Please return all lines of the data below containing the string "chain".

--------------------------------

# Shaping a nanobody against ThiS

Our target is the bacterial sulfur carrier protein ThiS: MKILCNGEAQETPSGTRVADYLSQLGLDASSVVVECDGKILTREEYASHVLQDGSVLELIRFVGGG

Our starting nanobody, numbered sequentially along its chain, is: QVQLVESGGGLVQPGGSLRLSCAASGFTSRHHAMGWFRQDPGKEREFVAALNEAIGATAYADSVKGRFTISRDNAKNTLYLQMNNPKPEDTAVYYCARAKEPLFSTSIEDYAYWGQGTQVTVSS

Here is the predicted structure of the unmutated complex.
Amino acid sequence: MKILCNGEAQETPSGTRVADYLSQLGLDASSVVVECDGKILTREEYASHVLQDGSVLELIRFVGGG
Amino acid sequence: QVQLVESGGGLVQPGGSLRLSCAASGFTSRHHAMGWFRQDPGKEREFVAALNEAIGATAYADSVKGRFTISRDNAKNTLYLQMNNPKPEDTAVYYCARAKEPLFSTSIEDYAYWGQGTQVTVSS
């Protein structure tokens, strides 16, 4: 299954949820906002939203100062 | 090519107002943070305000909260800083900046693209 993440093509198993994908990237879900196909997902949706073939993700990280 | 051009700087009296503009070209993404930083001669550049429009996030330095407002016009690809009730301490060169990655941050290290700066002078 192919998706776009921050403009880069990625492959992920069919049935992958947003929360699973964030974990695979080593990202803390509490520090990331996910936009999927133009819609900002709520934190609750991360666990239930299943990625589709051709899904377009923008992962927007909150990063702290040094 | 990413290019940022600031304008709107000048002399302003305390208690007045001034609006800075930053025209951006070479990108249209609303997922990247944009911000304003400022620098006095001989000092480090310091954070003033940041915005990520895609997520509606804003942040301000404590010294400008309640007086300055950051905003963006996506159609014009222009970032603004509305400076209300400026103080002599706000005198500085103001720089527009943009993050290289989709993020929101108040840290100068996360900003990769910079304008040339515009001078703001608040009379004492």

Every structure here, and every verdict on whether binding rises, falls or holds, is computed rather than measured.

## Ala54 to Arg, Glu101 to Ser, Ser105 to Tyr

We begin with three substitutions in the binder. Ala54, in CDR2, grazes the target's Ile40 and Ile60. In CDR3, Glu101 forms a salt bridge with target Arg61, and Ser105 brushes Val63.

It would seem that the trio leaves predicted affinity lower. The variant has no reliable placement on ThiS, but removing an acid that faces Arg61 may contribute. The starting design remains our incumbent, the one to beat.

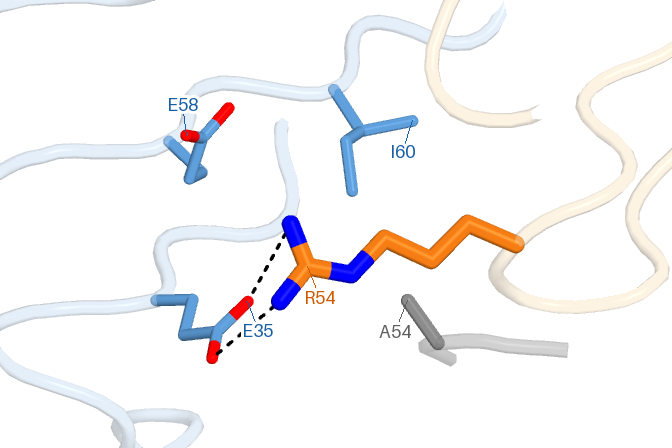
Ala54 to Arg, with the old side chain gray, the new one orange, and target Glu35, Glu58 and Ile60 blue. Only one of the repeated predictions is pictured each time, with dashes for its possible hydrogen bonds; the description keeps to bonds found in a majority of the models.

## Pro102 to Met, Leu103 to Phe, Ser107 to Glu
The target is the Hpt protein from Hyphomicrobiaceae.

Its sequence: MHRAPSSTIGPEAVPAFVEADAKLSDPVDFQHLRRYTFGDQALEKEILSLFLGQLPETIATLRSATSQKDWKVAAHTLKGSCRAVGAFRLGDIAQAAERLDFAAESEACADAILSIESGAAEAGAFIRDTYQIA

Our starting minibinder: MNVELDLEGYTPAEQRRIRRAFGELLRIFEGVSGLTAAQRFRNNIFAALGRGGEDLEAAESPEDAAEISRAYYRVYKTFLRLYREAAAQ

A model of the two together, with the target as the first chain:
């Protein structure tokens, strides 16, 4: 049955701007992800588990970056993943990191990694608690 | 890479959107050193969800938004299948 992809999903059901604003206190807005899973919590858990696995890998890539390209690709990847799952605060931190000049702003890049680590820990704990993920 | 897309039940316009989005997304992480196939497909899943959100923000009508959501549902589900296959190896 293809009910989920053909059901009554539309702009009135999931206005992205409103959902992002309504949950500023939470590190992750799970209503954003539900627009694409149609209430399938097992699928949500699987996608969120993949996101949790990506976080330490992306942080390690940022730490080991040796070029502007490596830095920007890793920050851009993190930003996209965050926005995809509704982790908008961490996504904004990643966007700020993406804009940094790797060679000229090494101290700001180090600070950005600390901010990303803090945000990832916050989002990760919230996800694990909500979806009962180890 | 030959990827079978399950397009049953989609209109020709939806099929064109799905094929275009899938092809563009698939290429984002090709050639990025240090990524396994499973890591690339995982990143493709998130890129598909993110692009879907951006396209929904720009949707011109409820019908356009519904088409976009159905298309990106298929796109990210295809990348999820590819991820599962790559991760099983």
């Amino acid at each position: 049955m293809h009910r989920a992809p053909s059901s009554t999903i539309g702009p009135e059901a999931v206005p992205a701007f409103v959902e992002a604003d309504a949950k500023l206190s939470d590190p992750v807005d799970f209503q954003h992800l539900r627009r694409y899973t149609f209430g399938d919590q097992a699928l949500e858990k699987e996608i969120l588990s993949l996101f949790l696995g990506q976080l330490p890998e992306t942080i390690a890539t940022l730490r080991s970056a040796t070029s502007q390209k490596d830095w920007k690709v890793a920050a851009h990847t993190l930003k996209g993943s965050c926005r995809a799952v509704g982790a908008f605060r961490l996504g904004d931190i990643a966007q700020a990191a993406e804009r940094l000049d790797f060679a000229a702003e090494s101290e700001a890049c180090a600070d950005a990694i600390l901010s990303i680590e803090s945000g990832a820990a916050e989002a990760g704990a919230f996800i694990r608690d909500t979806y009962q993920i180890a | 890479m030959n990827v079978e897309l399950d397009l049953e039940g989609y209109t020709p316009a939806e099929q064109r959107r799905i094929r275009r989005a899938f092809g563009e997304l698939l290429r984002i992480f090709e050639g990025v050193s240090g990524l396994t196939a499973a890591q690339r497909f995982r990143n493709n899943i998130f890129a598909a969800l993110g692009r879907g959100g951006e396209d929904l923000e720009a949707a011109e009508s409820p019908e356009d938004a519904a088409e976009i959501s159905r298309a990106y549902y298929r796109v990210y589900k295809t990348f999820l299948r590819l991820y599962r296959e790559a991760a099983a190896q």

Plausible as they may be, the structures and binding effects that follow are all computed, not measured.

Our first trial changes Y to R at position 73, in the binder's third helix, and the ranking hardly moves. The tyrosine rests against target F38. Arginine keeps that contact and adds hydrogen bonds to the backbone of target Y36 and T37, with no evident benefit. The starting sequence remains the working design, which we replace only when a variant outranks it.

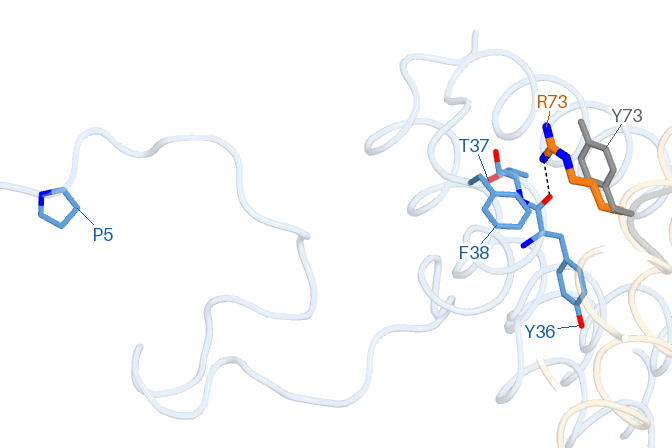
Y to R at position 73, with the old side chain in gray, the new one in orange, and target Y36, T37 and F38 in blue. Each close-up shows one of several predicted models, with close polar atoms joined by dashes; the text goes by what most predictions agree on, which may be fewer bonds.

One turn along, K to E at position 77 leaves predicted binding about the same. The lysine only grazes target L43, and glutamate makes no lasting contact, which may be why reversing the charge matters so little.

--------------------------------

* [Output]:
Our starting nanobody, numbered sequentially along its chain, is: QVQLVESGGGLVQPGGSLRLSCAASGFTSRHHAMGWFRQDPGKEREFVAALNEAIGATAYADSVKGRFTISRDNAKNTLYLQMNNPKPEDTAVYYCARAKEPLFSTSIEDYAYWGQGTQVTVSS
Ala54 to Arg, with the old side chain gray, the new one orange, and target Glu35, Glu58 and Ile60 blue. Only one of the repeated predictions is pictured each time, with dashes for its possible hydrogen bonds; the description keeps to bonds found in a majority of the models.
A model of the two together, with the target as the first chain:
Y to R at position 73, with the old side chain in gray, the new one in orange, and target Y36, T37 and F38 in blue. Each close-up shows one of several predicted models, with close polar atoms joined by dashes; the text goes by what most predictions agree on, which may be fewer bonds.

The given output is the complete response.